Kaaren set her cup on the floor and at the same time picked her knitting out of the basket beside the rocker. With the click of the needles joining the creak of the rockers, the two women went on to discuss the budding romance between Ilse and George, the seeds they’d started for the gardens, and how many hens were setting.

When Ingeborg strode back across the short pasture some time later, she kept to the grass to prevent gumbo from building up on her shoes. Geese honked in their vees overhead, calling out their song of freedom. A hawk soared against the blue, his wild
scree
tingling down her spine. A north wind pushed at her back, flapping her skirts against her legs and tugging at her black woolen shawl.

Oh, to take the shotgun out and bag a goose or two, or a deer like she used to. But game no longer lingered near their back doorstep, and the pull to hunt had fled and left her behind. No babies in their houses any longer, no need for her to hunt to keep them in food, and help enough to ease the drudgery of the early days. Things indeed had changed, and by the time she kicked her boots against the stoop and scraped the mud from the soles, she knew one thing for certain. Maybe she had given up some things, but what she’d gained far outdistanced the debt.

She stopped in her upward motion to study the old straw and manure that they used to bank the house. Now that much of the frost had left the ground, it was time to spread the banking material out on the garden, and when there was time, plow it under.
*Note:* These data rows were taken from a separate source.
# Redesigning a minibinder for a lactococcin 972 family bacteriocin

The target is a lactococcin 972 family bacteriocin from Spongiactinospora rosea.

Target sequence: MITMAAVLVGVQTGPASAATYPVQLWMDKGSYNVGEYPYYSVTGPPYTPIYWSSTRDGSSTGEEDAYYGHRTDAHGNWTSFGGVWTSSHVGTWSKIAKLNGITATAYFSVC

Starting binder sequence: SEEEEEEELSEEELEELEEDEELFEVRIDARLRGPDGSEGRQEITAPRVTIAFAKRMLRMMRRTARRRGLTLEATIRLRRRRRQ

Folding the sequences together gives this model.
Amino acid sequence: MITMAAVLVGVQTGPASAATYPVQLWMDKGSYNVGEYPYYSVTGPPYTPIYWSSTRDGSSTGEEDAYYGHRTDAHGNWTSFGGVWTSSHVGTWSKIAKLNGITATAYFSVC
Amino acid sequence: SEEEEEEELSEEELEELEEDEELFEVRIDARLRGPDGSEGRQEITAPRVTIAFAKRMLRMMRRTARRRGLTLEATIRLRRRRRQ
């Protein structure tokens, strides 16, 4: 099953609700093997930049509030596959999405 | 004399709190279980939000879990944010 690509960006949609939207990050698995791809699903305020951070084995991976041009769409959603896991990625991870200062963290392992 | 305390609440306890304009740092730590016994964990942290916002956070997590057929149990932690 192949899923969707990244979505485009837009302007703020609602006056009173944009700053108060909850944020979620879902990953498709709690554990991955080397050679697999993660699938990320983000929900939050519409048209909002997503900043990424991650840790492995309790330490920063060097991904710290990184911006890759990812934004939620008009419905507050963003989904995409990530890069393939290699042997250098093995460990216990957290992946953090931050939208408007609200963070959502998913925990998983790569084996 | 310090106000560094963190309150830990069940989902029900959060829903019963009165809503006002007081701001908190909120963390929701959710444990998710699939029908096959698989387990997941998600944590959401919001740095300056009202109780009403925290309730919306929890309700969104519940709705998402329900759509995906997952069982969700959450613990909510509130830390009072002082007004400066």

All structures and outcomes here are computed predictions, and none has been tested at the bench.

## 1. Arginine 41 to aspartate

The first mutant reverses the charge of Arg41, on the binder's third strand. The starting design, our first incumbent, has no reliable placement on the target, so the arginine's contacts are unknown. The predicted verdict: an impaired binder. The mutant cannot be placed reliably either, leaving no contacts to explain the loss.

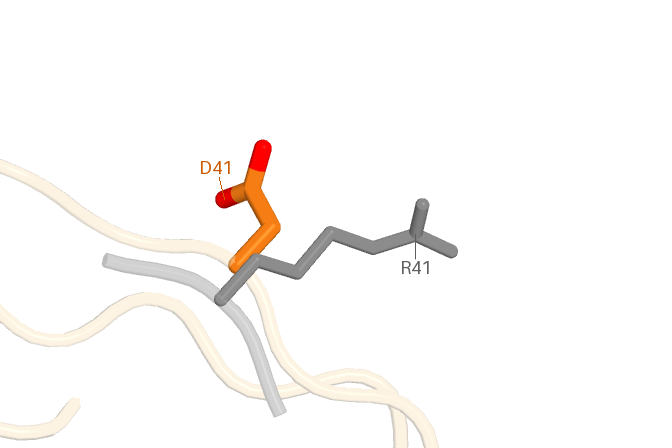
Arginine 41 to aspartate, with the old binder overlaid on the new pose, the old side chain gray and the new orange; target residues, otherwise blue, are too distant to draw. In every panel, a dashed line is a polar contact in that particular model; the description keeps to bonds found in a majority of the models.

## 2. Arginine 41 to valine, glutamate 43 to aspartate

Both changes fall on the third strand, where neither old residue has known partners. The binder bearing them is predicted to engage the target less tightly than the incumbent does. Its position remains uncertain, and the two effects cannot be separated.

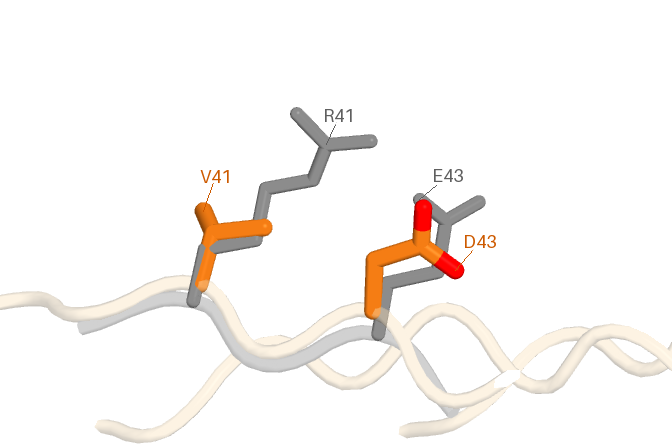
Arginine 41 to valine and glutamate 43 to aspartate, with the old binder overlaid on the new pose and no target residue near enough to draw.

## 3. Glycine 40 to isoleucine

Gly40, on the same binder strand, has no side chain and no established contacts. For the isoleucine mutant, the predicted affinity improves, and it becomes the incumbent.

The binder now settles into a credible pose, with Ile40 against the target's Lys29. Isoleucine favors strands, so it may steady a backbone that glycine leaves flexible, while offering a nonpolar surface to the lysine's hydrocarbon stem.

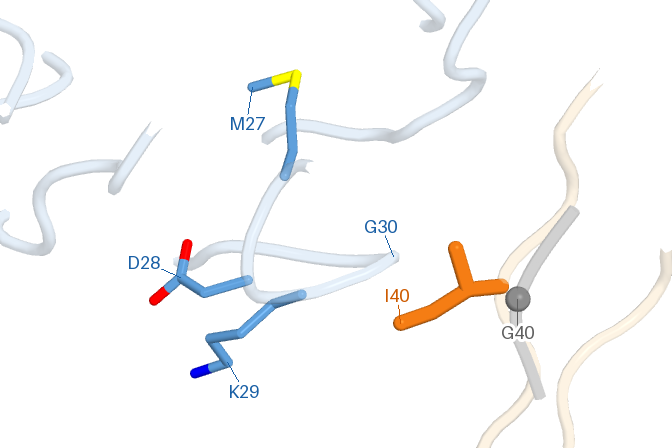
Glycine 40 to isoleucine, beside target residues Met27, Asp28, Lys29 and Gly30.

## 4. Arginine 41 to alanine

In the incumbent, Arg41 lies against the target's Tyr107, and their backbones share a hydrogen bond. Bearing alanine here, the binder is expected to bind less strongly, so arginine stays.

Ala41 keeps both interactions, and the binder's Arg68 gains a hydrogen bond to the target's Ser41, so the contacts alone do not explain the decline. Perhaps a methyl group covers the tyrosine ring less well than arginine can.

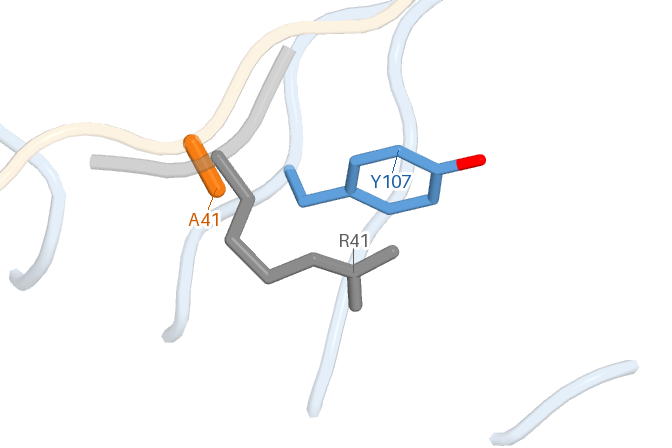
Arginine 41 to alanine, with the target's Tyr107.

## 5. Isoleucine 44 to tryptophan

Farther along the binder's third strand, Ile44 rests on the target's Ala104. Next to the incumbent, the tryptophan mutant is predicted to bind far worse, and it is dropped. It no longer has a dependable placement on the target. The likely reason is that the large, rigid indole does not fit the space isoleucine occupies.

The cycle continued.

She leaped up the stairs, skipping the one in the middle. Nothing cleared one’s head like freeing the house from its winter insulation, and nothing would feel better than the pleasant ache in back and arms from working outside again. She’d been cooped up in the house for too long. That was it. And tomorrow, after she cleared away the banking, she’d start spring cleaning inside.
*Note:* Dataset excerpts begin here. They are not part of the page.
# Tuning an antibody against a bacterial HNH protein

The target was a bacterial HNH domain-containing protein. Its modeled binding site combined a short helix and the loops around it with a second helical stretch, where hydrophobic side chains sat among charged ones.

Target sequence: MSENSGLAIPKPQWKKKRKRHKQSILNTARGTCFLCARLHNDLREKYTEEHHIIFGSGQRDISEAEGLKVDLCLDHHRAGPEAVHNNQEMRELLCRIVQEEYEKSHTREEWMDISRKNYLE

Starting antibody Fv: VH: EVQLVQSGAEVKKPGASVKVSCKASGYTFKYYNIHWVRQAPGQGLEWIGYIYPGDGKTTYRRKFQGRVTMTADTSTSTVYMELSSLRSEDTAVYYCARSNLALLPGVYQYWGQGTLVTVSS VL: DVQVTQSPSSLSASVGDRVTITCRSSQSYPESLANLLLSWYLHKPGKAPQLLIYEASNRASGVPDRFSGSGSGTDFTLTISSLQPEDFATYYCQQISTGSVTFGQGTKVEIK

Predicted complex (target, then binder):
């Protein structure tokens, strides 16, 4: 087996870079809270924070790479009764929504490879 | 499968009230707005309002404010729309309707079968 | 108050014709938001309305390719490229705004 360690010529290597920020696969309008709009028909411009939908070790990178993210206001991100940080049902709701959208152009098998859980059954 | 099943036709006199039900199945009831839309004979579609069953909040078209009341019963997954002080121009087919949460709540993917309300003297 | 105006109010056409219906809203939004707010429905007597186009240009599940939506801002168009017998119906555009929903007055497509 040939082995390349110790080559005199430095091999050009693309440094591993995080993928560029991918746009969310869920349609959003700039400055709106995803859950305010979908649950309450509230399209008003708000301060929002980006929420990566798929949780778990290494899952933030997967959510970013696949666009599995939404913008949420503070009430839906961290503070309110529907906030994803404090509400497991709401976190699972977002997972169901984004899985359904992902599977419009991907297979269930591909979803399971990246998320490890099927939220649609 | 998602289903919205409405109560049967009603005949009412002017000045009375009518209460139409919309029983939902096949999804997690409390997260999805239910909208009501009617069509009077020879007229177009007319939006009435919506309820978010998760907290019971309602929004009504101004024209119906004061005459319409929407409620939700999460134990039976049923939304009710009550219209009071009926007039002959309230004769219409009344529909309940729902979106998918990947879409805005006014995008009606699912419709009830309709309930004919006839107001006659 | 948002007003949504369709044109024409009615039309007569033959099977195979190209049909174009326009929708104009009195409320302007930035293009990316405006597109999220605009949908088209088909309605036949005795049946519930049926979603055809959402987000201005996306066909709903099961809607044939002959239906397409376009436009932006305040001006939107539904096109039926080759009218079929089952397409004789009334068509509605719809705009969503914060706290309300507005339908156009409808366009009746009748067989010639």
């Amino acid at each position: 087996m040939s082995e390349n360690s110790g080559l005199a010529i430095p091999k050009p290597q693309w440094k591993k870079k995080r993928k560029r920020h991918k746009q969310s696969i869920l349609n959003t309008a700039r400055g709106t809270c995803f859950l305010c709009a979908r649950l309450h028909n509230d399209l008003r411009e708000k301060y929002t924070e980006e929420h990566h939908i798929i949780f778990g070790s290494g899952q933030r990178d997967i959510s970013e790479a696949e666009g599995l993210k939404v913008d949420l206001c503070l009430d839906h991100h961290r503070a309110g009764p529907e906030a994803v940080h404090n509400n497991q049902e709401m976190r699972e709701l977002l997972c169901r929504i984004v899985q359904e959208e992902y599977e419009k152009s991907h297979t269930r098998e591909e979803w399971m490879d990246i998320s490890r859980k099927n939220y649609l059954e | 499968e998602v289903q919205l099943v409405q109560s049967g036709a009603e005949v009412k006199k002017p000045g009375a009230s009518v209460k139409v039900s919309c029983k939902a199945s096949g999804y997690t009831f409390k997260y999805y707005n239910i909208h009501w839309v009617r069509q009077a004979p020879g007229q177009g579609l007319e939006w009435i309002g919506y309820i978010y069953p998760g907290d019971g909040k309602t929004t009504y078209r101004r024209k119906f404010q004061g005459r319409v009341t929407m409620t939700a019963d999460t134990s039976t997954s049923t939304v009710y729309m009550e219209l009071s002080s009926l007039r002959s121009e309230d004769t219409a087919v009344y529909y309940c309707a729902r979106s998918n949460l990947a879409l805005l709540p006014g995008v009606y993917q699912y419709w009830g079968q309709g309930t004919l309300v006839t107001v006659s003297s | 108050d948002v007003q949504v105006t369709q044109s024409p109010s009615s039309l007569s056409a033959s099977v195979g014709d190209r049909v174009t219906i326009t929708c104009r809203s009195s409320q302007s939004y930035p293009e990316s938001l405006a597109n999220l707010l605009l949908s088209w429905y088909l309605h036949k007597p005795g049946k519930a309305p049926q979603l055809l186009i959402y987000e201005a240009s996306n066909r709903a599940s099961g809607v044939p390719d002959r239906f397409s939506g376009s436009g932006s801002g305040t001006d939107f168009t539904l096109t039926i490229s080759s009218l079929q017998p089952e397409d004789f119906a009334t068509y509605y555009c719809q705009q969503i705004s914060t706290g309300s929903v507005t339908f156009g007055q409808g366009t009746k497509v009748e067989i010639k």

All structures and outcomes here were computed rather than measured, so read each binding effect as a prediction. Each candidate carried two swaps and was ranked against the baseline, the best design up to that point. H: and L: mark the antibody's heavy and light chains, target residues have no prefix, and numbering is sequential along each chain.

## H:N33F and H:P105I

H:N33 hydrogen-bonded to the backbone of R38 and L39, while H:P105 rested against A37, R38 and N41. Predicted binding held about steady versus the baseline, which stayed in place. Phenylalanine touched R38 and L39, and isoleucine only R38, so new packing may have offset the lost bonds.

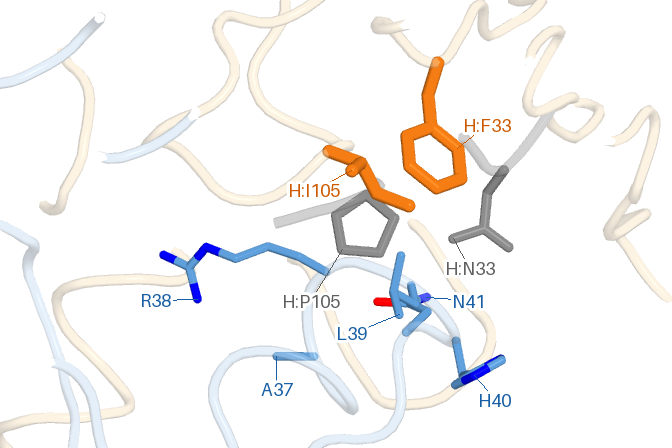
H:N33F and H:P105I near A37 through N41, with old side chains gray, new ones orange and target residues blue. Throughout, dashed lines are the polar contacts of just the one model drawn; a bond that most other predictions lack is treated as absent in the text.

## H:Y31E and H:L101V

A spurt of wind tugged at her skirts, urging her to look toward the north. Heavy clouds mountained the horizon, gray tinged with near black, bereft of silver linings. She’d best hurry if she wanted to get at the banking, or perhaps she’d better hold off. Sighing, she pushed open the door and hung her shawl on the hook. She still missed having Paws greet her when she came home. Without him the house seemed quieter and emptier. She rattled the grate and lifted the stove lids to add more wood. Almost dinnertime and she hadn’t started the meal. Whatever possessed her to think she could start the garden today? But soon, she promised herself. Soon.